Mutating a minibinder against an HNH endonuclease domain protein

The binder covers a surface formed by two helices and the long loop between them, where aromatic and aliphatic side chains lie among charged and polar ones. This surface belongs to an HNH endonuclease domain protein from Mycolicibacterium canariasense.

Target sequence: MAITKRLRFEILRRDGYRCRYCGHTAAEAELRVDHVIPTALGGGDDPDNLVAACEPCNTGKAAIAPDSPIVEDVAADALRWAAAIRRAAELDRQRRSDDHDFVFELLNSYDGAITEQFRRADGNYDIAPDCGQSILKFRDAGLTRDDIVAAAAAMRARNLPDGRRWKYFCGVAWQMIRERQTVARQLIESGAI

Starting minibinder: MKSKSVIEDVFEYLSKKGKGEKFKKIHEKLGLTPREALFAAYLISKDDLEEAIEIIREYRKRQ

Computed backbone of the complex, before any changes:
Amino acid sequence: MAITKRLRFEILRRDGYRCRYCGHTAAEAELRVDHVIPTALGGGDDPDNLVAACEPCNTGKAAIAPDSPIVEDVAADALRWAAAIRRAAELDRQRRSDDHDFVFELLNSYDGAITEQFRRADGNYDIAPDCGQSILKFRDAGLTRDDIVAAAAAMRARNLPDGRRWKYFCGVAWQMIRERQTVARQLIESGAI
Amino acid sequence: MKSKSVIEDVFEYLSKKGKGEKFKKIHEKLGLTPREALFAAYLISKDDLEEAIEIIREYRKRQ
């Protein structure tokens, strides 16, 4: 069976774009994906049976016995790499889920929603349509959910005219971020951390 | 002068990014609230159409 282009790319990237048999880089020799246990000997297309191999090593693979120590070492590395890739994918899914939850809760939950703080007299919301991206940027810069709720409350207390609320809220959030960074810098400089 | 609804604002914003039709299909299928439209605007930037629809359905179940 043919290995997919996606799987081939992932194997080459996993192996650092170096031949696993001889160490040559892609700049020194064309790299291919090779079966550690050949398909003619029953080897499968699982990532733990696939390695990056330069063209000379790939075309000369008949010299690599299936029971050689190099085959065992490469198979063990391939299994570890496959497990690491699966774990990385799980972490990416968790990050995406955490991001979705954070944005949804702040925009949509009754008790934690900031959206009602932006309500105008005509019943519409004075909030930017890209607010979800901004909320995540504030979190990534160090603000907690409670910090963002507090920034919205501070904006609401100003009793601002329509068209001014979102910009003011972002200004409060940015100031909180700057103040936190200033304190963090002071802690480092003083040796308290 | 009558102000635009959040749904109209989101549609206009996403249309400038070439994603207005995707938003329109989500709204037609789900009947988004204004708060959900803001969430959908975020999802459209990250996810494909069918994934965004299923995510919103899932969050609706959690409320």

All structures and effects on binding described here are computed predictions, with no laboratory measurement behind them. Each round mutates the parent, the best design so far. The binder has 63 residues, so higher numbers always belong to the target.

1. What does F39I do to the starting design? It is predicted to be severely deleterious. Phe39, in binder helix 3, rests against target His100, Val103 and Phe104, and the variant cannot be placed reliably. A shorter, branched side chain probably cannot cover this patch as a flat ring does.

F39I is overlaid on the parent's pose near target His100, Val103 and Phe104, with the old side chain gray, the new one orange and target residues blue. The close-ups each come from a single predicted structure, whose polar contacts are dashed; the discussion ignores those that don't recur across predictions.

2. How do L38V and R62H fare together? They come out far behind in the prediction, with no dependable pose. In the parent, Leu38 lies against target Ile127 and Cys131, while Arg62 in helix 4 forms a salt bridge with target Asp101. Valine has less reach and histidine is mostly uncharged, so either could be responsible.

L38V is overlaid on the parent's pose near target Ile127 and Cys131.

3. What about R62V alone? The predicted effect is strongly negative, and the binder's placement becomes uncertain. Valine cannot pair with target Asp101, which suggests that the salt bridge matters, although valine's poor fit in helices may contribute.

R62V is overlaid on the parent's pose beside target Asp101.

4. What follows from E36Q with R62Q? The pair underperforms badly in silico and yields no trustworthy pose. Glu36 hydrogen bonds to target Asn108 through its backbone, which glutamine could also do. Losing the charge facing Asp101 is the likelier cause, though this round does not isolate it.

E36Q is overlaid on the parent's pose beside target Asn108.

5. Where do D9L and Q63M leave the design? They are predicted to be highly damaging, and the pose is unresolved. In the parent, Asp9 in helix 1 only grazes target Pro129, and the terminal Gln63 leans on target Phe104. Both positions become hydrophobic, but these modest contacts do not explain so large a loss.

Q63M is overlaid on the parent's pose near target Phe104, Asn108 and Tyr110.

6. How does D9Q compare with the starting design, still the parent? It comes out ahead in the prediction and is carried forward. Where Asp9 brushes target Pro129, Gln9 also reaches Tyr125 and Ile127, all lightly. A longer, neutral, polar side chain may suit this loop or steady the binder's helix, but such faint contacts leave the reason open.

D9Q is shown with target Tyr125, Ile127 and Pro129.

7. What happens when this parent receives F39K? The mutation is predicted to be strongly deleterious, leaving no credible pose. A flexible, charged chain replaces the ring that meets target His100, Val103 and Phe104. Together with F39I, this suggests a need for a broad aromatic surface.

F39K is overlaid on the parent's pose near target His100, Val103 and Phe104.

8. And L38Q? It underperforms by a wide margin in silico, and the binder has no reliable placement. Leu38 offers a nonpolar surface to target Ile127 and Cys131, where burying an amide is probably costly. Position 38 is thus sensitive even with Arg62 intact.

____________________

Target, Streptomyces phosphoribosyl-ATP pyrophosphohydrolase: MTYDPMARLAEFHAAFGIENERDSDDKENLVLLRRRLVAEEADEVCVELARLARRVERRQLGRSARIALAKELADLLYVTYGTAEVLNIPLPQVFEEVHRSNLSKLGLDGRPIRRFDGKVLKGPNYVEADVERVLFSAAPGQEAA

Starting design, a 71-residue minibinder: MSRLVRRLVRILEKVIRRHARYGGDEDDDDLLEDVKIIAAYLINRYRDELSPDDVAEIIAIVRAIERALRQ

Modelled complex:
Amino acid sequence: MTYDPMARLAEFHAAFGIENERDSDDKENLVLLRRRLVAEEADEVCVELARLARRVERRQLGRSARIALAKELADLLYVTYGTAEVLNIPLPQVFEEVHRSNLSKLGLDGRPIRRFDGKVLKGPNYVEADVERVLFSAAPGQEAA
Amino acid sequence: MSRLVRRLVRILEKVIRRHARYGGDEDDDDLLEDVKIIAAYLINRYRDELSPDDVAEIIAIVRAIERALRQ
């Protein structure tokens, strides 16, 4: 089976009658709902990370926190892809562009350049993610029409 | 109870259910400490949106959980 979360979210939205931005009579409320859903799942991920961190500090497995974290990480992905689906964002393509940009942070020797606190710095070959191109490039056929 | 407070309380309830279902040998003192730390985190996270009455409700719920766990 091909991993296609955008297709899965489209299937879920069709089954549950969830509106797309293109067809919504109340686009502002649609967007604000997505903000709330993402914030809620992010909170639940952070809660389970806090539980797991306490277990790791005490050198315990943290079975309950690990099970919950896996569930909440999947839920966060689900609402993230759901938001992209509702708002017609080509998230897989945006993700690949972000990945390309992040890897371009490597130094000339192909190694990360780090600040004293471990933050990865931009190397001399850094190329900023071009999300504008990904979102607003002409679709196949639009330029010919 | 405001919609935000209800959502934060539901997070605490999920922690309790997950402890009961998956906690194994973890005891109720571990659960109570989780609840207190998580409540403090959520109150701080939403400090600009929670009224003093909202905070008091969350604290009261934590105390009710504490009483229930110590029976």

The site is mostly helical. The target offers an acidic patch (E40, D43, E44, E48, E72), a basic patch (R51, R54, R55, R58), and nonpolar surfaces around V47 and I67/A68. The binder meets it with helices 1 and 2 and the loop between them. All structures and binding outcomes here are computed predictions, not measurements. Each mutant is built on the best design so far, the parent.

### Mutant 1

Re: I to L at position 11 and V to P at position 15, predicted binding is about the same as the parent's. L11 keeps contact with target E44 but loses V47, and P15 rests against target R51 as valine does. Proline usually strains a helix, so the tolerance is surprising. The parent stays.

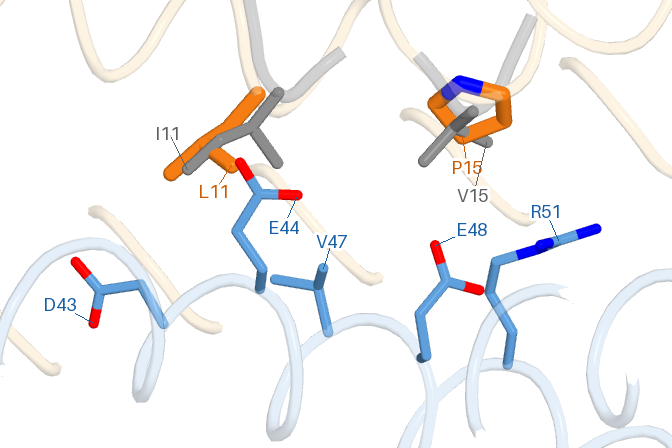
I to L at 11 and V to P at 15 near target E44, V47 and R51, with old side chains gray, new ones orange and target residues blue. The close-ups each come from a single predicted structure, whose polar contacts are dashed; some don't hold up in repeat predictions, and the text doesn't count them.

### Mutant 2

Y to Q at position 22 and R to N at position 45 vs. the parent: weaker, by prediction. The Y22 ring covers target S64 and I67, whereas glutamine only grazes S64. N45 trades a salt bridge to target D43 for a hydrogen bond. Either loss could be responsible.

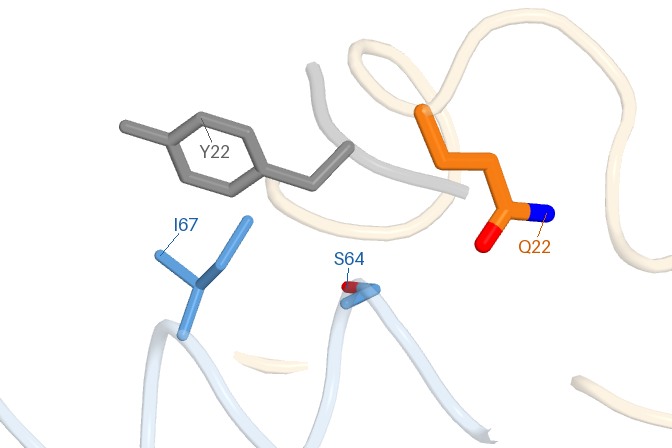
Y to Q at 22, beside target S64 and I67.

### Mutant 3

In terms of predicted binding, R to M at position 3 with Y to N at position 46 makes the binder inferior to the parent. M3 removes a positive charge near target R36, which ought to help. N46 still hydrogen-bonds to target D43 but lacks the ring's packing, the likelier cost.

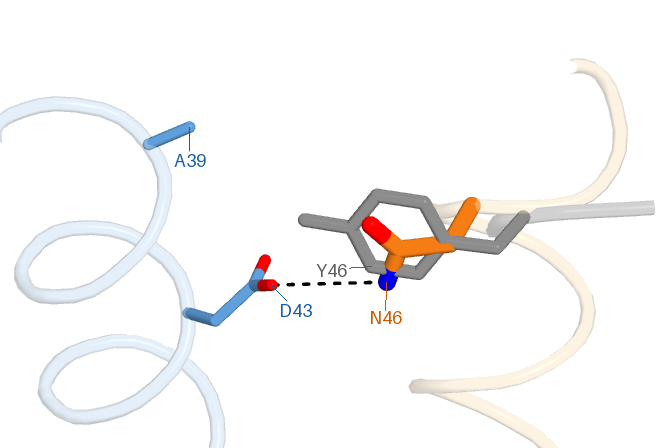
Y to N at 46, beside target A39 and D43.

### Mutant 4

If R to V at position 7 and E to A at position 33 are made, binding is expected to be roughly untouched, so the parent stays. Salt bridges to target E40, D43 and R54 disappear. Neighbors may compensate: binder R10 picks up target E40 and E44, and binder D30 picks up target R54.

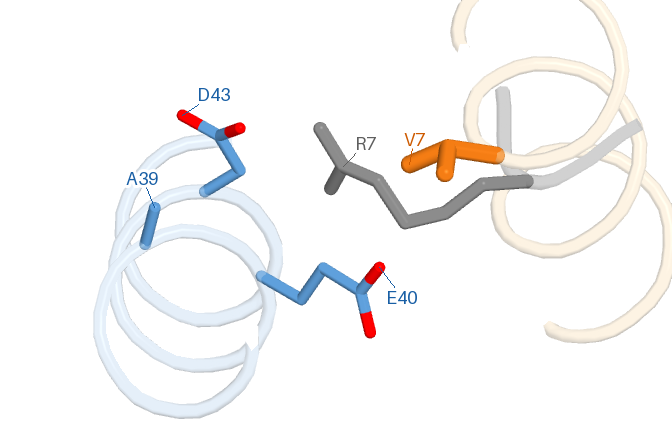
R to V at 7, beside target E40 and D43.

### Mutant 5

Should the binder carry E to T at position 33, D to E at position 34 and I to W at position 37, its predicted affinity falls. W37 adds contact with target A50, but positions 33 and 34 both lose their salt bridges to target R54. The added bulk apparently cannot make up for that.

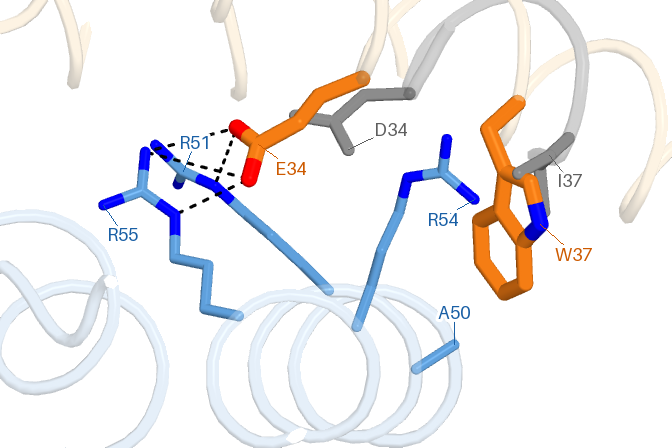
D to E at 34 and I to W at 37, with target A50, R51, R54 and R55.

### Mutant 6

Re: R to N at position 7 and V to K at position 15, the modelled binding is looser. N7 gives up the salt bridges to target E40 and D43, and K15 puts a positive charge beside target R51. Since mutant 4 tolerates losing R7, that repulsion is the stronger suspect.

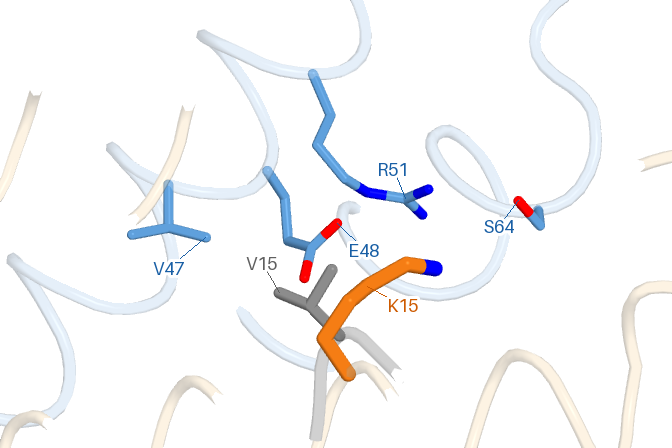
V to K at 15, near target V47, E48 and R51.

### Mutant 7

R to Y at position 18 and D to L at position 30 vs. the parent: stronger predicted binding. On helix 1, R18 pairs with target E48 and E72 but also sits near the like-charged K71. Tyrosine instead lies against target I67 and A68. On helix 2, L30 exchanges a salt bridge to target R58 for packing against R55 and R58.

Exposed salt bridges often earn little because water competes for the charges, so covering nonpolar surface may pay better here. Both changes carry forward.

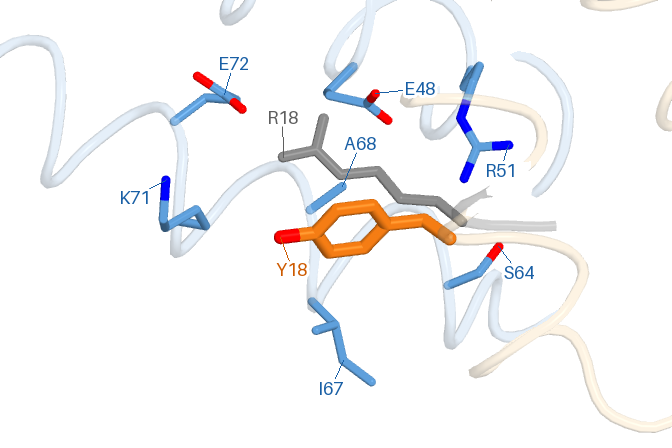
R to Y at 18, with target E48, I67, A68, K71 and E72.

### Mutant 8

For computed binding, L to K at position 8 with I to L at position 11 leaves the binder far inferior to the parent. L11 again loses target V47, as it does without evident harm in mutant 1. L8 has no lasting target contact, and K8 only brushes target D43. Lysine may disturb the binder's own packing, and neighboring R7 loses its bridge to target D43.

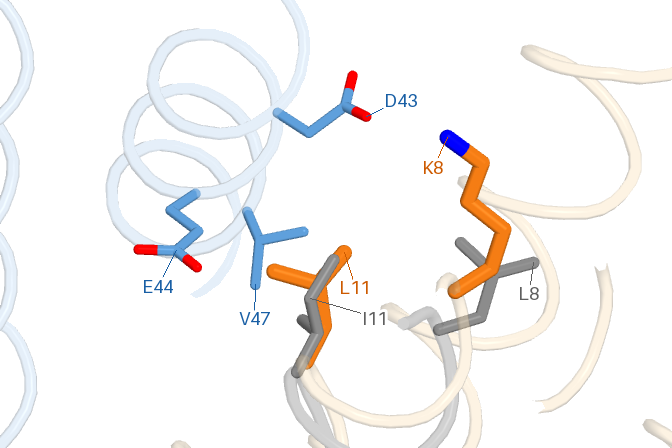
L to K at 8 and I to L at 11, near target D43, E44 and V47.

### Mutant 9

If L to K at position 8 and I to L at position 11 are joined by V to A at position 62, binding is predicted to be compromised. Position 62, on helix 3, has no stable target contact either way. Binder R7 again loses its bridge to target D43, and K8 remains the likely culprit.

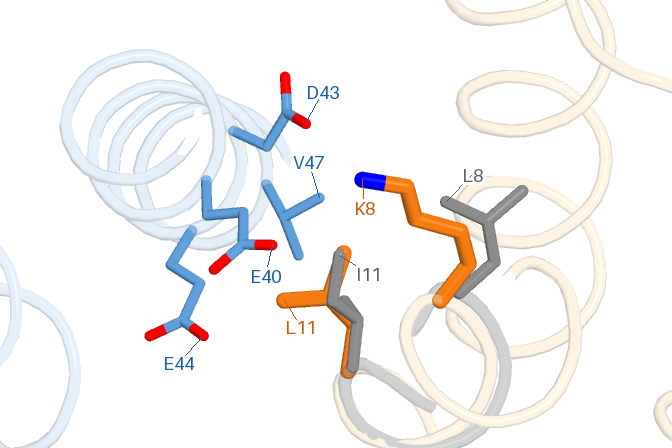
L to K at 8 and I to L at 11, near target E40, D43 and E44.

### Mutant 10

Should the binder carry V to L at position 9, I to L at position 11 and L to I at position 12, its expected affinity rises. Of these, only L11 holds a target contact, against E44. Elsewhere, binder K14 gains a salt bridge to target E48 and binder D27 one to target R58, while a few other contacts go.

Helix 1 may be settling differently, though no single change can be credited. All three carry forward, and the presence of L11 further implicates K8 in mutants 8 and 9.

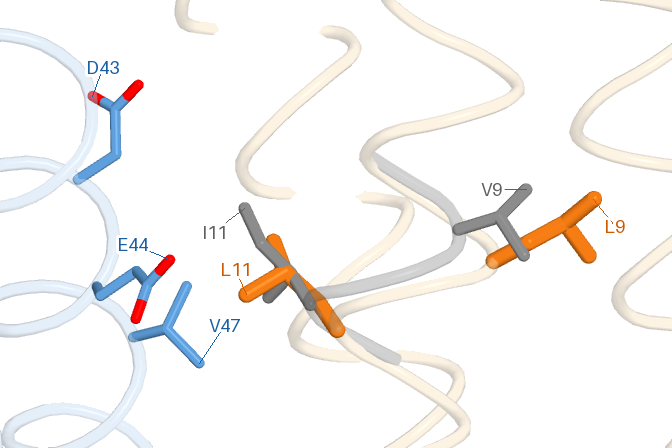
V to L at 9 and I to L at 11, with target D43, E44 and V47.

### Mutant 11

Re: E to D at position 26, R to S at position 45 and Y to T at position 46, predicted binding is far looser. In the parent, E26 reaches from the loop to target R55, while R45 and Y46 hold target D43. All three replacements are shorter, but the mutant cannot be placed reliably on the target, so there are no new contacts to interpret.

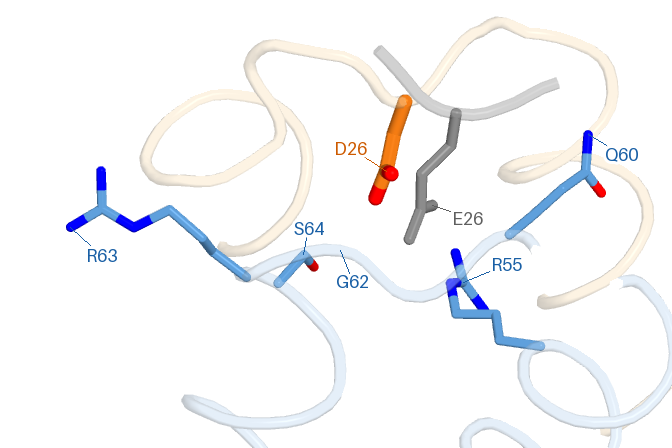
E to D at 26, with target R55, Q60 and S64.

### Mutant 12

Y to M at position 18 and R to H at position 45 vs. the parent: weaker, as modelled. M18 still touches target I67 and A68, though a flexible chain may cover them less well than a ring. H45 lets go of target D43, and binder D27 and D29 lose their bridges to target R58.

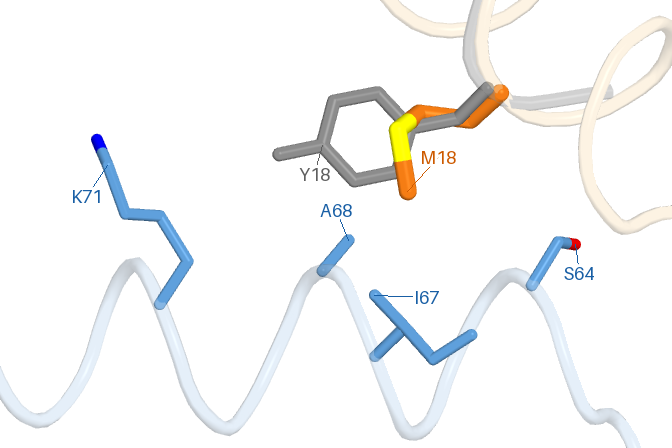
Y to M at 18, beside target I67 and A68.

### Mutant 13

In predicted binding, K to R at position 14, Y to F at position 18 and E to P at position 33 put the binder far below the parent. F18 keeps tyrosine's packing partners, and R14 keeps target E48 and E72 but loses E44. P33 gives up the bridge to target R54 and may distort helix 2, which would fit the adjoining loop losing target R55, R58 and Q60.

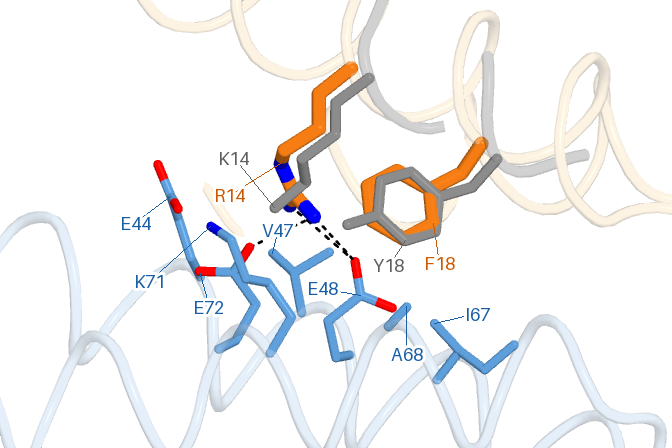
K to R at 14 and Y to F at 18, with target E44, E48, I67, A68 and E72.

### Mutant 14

____________________

Exercise goal » Output the lines of the records above exactly as they appear, from the line containing "R to Y at position" through the line containing "Exposed salt bridges".

Task solution »
R to Y at position 18 and D to L at position 30 vs. the parent: stronger predicted binding. On helix 1, R18 pairs with target E48 and E72 but also sits near the like-charged K71. Tyrosine instead lies against target I67 and A68. On helix 2, L30 exchanges a salt bridge to target R58 for packing against R55 and R58.

Exposed salt bridges often earn little because water competes for the charges, so covering nonpolar surface may pay better here. Both changes carry forward.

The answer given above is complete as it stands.